IOC to discuss double host decision for 2024, 2028

IOC president Thomas Bach (Photo: AFP)


Olympic chiefs will meet in Lausanne on Tuesday to discuss and likely rubberstamp the process to award the 2024 and 2028 Games simultaneously.

Members of the International Olympic Committee (IOC) will hold an extraordinary session after presentations by the campaign teams for Los Angeles and Paris, battling for the right to succeed 2020 hosts Tokyo and stage the Games in seven years' time.

In June, IOC bosses backed a plan to award both the 2024 and 2028 Games together, with the recommendation expected to be backed by a vote at their Swiss headquarters on Tuesday.

IOC president Thomas Bach opened a ground-breaking week for the Olympic movement on Sunday by telling IOC top brass: "We'll have some interesting days in Lausanne. Some very important decisions will be taken. More decisions will be made in Lima."

The Peruvian capital Lima hosts the 130th IOC Congress on September 13 where the vote to decide the 2024 and likely 2028 hosts will be made.

Both Paris, whose delegation is being led by French President Emmanuel Macron, and Los Angeles will present their bids to the IOC on Tuesday.

Last week the IOC Evaluation Commission report lavished praise on both bidding cities, stating there was "very little to separate" the two rivals.

"Members of the Evaluation Commission have used the terms 'forward-looking', 'innovative', 'vibrant' and 'cool' to describe the Los Angeles candidature, and 'historical', 'cultural', 'iconic' and 'amazing backdrops' for that of Paris," said Patrick Baumann, IOC member and chair of the 2024 Evaluation Commission.

"However, whatever the description, it truly is a tale of two great Olympic cities. The two projects are different in nature, but each city presents a proposal which is genuinely authentic and reflects the best of what each has to offer."

The IOC report noted that in line with the reforms of Olympic Agenda 2020, both Los Angeles and Paris are planning to use a record number of existing and temporary venues, a first in Olympic history and a move designed to cut costs and boost sustainability.

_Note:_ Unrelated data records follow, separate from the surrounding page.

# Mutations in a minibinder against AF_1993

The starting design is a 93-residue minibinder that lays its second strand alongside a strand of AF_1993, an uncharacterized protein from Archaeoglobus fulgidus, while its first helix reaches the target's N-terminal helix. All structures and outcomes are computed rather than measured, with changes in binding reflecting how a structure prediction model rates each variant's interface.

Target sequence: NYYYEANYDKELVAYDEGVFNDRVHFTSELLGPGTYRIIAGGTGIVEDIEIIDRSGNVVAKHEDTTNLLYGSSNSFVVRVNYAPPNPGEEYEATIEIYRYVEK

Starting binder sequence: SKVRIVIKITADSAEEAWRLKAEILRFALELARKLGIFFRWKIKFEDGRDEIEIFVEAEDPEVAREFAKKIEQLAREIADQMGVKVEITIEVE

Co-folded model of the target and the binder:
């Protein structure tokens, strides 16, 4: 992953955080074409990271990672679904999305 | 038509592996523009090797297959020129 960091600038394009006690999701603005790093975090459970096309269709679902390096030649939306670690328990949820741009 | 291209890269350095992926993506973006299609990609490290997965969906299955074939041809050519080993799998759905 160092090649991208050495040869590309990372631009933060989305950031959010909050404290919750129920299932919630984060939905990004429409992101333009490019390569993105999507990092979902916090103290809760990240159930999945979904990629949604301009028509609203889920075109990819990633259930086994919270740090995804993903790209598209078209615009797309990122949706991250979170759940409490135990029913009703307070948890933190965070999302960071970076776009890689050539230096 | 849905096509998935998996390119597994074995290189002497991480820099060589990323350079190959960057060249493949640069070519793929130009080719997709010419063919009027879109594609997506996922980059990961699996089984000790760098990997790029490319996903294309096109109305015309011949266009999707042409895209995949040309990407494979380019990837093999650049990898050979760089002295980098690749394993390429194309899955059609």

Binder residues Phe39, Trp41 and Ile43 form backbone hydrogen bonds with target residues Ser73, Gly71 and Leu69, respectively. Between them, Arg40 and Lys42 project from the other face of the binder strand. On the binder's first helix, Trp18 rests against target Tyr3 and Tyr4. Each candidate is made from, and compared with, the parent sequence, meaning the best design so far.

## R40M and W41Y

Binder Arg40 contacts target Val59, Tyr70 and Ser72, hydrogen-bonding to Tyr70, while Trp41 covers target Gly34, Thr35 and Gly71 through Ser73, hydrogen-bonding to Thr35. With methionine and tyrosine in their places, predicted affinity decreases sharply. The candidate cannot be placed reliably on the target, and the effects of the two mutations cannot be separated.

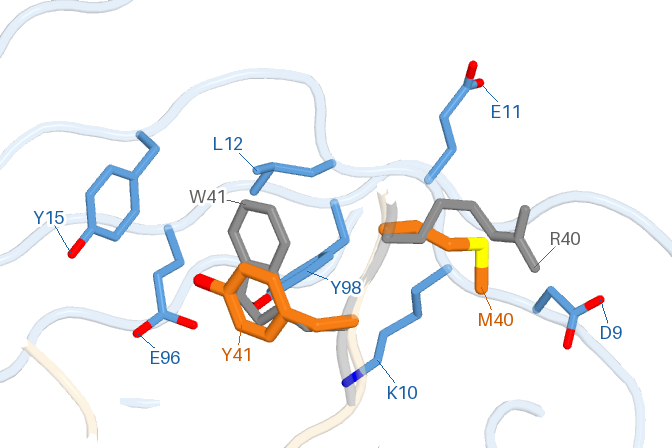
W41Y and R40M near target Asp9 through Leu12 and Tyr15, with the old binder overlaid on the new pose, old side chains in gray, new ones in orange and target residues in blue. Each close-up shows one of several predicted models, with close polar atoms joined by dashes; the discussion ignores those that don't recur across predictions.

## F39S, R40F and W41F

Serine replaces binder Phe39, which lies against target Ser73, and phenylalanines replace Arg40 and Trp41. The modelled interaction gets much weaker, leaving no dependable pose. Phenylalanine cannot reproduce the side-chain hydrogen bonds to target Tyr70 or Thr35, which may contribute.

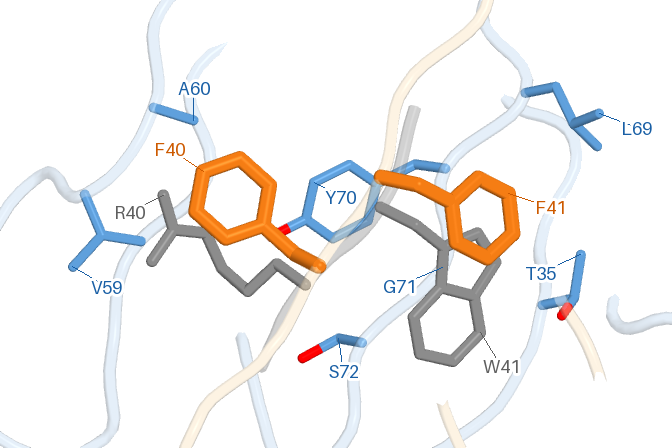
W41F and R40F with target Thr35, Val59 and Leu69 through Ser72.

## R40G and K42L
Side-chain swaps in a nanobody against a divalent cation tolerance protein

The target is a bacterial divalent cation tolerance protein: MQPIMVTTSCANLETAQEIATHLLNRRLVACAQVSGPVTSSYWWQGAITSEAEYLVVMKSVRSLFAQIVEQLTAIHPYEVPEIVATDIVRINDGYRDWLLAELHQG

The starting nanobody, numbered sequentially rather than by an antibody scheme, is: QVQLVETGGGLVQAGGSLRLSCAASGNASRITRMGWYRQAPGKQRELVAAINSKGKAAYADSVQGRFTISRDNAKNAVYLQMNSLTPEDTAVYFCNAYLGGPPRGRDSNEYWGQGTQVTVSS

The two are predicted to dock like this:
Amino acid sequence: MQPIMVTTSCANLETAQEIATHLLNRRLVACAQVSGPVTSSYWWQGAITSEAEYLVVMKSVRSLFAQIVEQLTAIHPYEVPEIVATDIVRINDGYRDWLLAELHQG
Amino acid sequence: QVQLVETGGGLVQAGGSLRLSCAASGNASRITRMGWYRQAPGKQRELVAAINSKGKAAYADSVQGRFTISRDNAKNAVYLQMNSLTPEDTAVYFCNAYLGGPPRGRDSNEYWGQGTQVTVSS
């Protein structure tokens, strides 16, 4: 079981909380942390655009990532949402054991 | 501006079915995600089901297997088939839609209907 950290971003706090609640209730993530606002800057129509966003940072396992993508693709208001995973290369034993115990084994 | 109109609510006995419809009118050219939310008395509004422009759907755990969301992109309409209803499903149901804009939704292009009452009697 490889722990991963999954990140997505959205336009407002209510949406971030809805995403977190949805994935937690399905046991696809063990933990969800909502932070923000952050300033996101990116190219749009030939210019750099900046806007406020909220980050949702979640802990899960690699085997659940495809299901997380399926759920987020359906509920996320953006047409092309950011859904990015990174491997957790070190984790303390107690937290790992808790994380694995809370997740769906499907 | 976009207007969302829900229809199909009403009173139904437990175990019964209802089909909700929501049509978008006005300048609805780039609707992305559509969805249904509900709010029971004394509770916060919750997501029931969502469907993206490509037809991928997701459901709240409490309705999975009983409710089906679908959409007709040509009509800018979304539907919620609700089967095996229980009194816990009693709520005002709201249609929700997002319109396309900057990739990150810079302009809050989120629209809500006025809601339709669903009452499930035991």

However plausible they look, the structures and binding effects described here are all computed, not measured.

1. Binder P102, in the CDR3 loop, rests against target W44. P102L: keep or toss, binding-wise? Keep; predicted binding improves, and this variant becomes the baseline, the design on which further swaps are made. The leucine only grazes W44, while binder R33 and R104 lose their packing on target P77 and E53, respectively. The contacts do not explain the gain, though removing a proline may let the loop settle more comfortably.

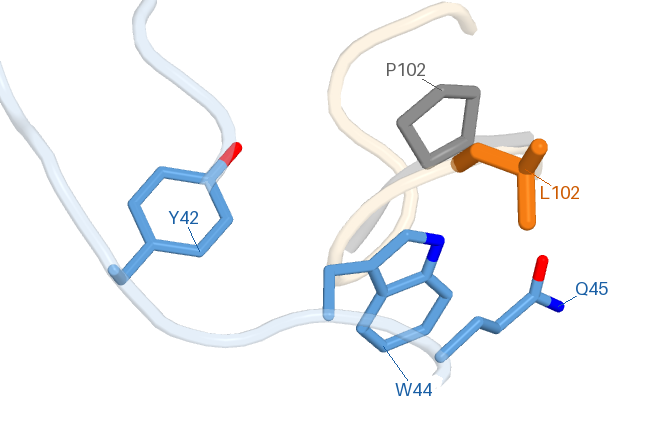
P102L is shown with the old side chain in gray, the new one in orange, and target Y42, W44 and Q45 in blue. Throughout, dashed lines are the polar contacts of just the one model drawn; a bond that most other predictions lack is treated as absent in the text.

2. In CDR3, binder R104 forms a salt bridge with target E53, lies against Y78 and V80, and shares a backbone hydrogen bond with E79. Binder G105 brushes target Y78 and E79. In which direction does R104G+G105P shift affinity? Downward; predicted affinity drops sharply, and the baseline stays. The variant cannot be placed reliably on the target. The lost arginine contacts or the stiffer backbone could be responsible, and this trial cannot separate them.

Bach said the proposal to award the two Games had been "unanimously" endorsed, adding the IOC had a "golden opportunity" with two "great cities" competing for 2024 and did not want to turn either away, particularly at a time when interest in hosting Olympics has faded, with cities increasingly reluctant to take on the vast expense.

But a double awarding would not be a first, the IOC having, in 1921, awarded the 1924 and 1928 Summer Games to Paris and Amsterdam, as well as later promising Los Angeles the 1932 Games.

Pierre de Coubertin, the founder of the modern Olympics, had pushed for the joint awarding as the world, and Europe in particular, struggled to rebound after the devastating First World War.